Hi All,
I have been struggling to make the map tokenization parallel, however, I couldn’t make it.
I request, could you please suggest me in this regard.
Here is the example code.
training_dataset = dataset.map(
lambda example, idx: tokenize(
example,
idx,
vocab,
in_df.columns,
decoder_dataset,
in_out_idx,
output_max_length,
),
remove_columns=dataset.column_names,
with_indices=True,
num_proc = 40)
num_proc
only makes sense for slow tokenizers. If tokenizer.is_fast
returns True
, you should use map
in the batched mode (fast tokenizers automatically tokenize a batch of samples in parallel) and set num_proc=None
(fast tokenizers are written in Rust, and their multiprocessing module does not support Python multiprocessing) to parallelize the processing.
Hi @mariosasko,
Thanks for the reply.
However, this current tokenizer is a custom one written purely in python. Is there any possibility to parallelize the mapping process in this case.
Yes, num_proc
(but not too high, e.g., os.cpu_count()
is a good number), and batched=True
should yield the best performance in that scenario.
Thanks @mariosasko,
Let me give a try and get back to you.
If you try that and it doesn’t work, try passing the custom tokenizer in as a fn_kwargs. The .map function does not play nice with globally defined variables. Ex.
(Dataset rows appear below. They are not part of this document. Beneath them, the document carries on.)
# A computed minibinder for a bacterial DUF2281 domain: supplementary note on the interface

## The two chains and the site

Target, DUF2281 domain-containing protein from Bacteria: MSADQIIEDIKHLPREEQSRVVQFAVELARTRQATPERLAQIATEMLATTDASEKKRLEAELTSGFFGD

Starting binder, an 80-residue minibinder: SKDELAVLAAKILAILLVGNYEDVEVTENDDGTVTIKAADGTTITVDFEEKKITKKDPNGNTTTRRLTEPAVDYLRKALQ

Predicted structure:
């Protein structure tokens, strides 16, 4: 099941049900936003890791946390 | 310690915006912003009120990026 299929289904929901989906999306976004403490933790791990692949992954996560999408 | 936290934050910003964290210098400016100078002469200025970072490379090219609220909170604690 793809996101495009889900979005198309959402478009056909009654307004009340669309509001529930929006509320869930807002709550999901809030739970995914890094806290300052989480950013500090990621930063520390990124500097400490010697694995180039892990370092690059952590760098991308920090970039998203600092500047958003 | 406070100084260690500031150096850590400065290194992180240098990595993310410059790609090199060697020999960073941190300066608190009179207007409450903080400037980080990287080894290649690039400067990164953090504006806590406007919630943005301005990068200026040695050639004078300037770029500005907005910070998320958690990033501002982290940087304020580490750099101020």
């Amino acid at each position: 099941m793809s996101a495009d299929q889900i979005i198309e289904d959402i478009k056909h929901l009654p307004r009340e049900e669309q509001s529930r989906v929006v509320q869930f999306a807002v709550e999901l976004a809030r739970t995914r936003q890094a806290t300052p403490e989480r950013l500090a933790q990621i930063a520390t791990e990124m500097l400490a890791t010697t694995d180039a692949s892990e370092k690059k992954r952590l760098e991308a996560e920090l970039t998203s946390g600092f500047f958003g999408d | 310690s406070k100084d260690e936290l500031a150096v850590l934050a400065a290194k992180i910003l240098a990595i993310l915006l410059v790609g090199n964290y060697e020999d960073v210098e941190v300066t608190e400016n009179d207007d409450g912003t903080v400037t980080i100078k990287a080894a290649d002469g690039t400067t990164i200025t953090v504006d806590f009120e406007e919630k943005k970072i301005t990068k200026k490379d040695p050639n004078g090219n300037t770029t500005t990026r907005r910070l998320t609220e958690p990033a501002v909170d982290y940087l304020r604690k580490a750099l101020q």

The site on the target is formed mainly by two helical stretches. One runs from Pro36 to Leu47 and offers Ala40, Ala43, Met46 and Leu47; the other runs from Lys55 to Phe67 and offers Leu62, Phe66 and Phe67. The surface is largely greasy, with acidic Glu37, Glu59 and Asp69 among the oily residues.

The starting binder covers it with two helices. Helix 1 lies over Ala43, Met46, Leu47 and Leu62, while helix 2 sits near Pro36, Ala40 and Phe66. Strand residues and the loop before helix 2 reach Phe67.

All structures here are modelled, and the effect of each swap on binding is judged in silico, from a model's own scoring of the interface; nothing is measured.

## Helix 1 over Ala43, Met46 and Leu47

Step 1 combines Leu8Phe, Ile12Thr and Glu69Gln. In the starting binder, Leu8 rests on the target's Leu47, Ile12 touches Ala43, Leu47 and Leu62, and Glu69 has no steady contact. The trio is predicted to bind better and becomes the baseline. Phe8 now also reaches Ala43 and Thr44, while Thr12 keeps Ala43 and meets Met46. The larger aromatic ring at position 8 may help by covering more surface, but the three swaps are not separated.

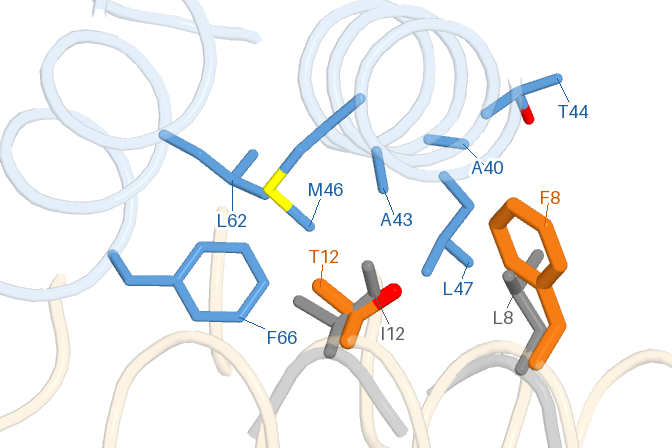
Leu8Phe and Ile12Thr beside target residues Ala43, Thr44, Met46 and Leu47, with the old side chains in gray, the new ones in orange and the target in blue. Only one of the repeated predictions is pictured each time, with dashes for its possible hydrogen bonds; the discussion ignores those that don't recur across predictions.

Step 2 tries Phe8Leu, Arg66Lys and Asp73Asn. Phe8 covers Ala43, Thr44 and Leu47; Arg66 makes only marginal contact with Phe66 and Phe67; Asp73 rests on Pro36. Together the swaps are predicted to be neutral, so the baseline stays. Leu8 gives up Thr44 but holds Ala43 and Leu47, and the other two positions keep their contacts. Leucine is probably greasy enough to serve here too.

my_dataset = my_dataset.map(
lambda example, idx: custom_tokenizer(example, idx,
input_vocab,
input_df.columns,
decoder,
in_out_index,
max_length,),
remove_columns=dataset.column_names,
with_indicies=True,
num_proc=40,
fn_kwargs={
'custom_tokenizer': tokenzier,
'input_vocab': vocab,
'input_df': in_df,
'decoder': decoder_dataset,
'in_out_index': in_out_idx,
'max_length': output_max_length})
I would personally use a def function instead and feed in an array containing the parameters.